Image-  Morgan Lynzi - Portrait
You’ve spoken about how each of us has to figure out how to make positive social change in our own unique ways. How did you discover your gift for conversation and storytelling? 

I’m really grateful that growing up I received a lot of beautiful affirmation from family, school, and friends around my expression that helped me realize that conversation and storytelling are my gifts. I think I’ve become more clear and potent in my purpose, the more I have allowed my inner child to take the reigns. Trusting that the desires and interests that have been with me since I could even think of what I wanted are important guideposts to the work, medium, and audience I’m meant to connect with.

What keeps you inspired as well as grounded in your work—especially in an ungrounded year like this one?

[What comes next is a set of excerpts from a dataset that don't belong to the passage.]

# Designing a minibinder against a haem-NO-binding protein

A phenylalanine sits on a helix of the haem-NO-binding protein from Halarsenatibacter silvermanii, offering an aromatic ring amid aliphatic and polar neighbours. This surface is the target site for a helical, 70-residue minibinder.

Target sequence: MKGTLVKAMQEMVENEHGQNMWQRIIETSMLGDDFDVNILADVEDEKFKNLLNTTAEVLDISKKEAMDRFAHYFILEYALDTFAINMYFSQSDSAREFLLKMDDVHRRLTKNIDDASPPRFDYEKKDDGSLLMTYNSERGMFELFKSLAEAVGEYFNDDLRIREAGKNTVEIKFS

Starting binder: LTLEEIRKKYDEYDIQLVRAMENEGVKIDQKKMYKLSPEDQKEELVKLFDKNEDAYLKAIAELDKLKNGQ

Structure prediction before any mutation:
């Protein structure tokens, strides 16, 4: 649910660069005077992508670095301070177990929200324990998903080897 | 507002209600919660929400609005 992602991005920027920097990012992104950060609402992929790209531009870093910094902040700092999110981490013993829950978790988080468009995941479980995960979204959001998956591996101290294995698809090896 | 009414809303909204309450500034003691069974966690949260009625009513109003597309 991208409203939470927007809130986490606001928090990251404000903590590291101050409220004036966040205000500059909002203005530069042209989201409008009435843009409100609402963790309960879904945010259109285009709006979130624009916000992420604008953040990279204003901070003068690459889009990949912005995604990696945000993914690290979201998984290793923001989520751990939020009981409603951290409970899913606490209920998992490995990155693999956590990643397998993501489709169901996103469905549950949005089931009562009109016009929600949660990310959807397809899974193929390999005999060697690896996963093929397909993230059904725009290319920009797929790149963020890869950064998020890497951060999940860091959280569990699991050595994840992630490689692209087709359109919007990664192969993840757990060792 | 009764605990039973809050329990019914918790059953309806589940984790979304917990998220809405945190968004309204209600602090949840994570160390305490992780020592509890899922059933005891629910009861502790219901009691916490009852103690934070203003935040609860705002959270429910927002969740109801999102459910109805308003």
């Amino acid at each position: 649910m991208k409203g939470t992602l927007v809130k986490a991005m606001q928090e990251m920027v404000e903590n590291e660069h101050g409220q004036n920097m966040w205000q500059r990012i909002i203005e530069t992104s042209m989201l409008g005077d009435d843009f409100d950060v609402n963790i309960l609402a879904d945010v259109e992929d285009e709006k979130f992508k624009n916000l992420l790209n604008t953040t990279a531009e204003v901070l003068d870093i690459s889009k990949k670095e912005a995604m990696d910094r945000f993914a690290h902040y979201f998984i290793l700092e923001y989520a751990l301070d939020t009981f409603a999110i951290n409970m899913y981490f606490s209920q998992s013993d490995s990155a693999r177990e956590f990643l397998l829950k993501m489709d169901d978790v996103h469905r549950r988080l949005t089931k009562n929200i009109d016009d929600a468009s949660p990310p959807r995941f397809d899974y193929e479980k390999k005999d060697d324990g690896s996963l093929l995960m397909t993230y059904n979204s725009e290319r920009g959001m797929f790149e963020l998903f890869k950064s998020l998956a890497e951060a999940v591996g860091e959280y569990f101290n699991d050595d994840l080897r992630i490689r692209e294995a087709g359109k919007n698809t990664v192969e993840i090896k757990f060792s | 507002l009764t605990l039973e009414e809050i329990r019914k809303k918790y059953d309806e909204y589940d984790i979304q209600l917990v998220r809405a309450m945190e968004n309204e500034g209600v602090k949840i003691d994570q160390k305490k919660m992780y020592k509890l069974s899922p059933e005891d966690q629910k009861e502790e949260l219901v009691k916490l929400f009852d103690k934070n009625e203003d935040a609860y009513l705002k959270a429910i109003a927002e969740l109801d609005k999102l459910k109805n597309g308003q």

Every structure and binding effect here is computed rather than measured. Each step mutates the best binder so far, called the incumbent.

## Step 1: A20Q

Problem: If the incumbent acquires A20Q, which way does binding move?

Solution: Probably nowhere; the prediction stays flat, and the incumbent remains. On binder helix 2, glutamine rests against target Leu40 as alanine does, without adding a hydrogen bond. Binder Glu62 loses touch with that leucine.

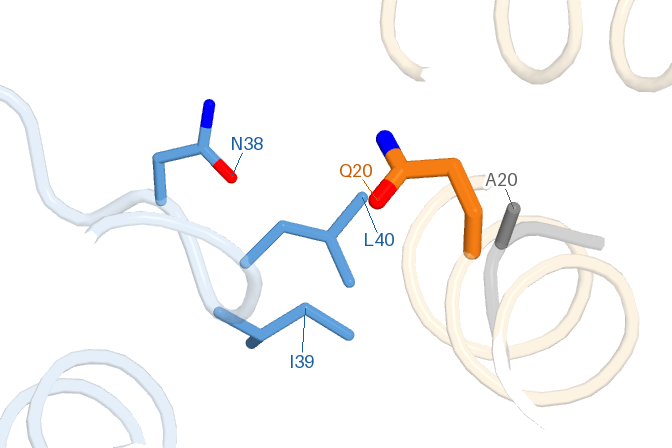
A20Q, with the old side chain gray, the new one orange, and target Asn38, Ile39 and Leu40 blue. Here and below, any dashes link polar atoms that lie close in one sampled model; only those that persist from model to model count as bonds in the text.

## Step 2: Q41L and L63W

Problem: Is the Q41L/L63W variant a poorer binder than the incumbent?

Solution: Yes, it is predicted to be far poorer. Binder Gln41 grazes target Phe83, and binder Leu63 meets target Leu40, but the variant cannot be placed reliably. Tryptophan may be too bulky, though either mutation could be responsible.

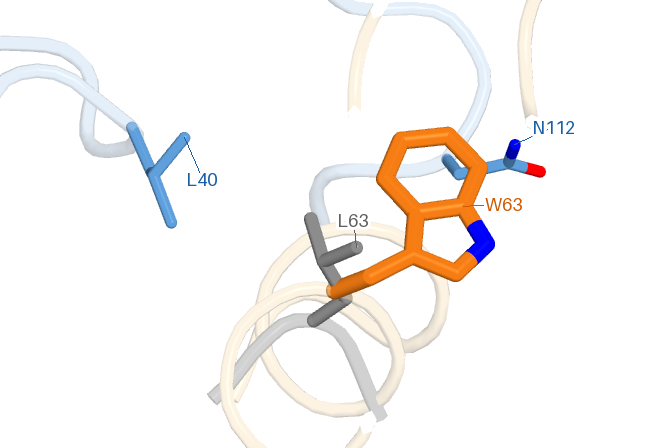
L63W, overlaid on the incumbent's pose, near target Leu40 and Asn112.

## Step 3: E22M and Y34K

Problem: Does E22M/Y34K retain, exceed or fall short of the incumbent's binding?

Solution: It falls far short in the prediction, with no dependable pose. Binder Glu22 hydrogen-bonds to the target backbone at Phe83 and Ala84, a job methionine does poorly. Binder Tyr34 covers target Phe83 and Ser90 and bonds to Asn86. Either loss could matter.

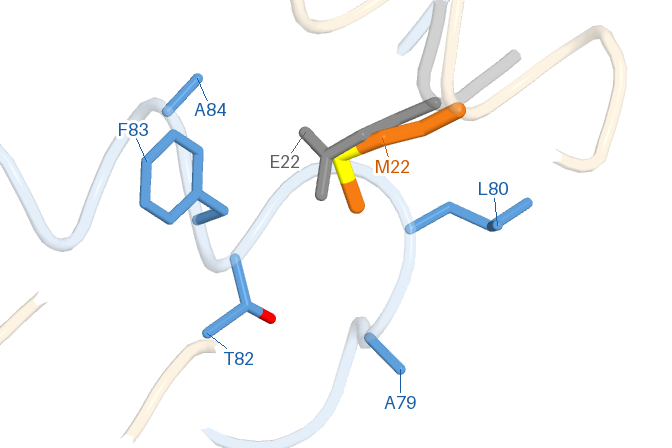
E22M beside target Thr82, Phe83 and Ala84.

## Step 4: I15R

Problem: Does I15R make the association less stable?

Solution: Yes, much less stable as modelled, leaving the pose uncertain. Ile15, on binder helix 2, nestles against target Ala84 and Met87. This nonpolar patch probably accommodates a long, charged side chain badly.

Cooking and baking. They are my favorite form of therapy, meditation, and physical wellness all in one. I’ve recently started sharing some recipes on my IGTV as well which is another layer of trusting that if I love something and enjoy communicating about it or sharing my story around it, then it’s worth putting into the world. Expectation free.

How have you dealt with your own mental health challenges in the past?

I developed an anxiety disorder in college and since then have really put the work in to reclaim my headspace from the voice that demands I do and be more at any given moment. For me, it’s about self-compassion. When I am softer with myself, I am softer with the world, and in turn my expectations of who and what I should be (or be doing) become so much more expansive and joyful versus rigid, demanding and constricting.

"I developed an anxiety disorder in college and since then have really put the work in to reclaim my headspace from the voice that demands I do and be more at any given moment."
What are the best and hardest parts of working for yourself?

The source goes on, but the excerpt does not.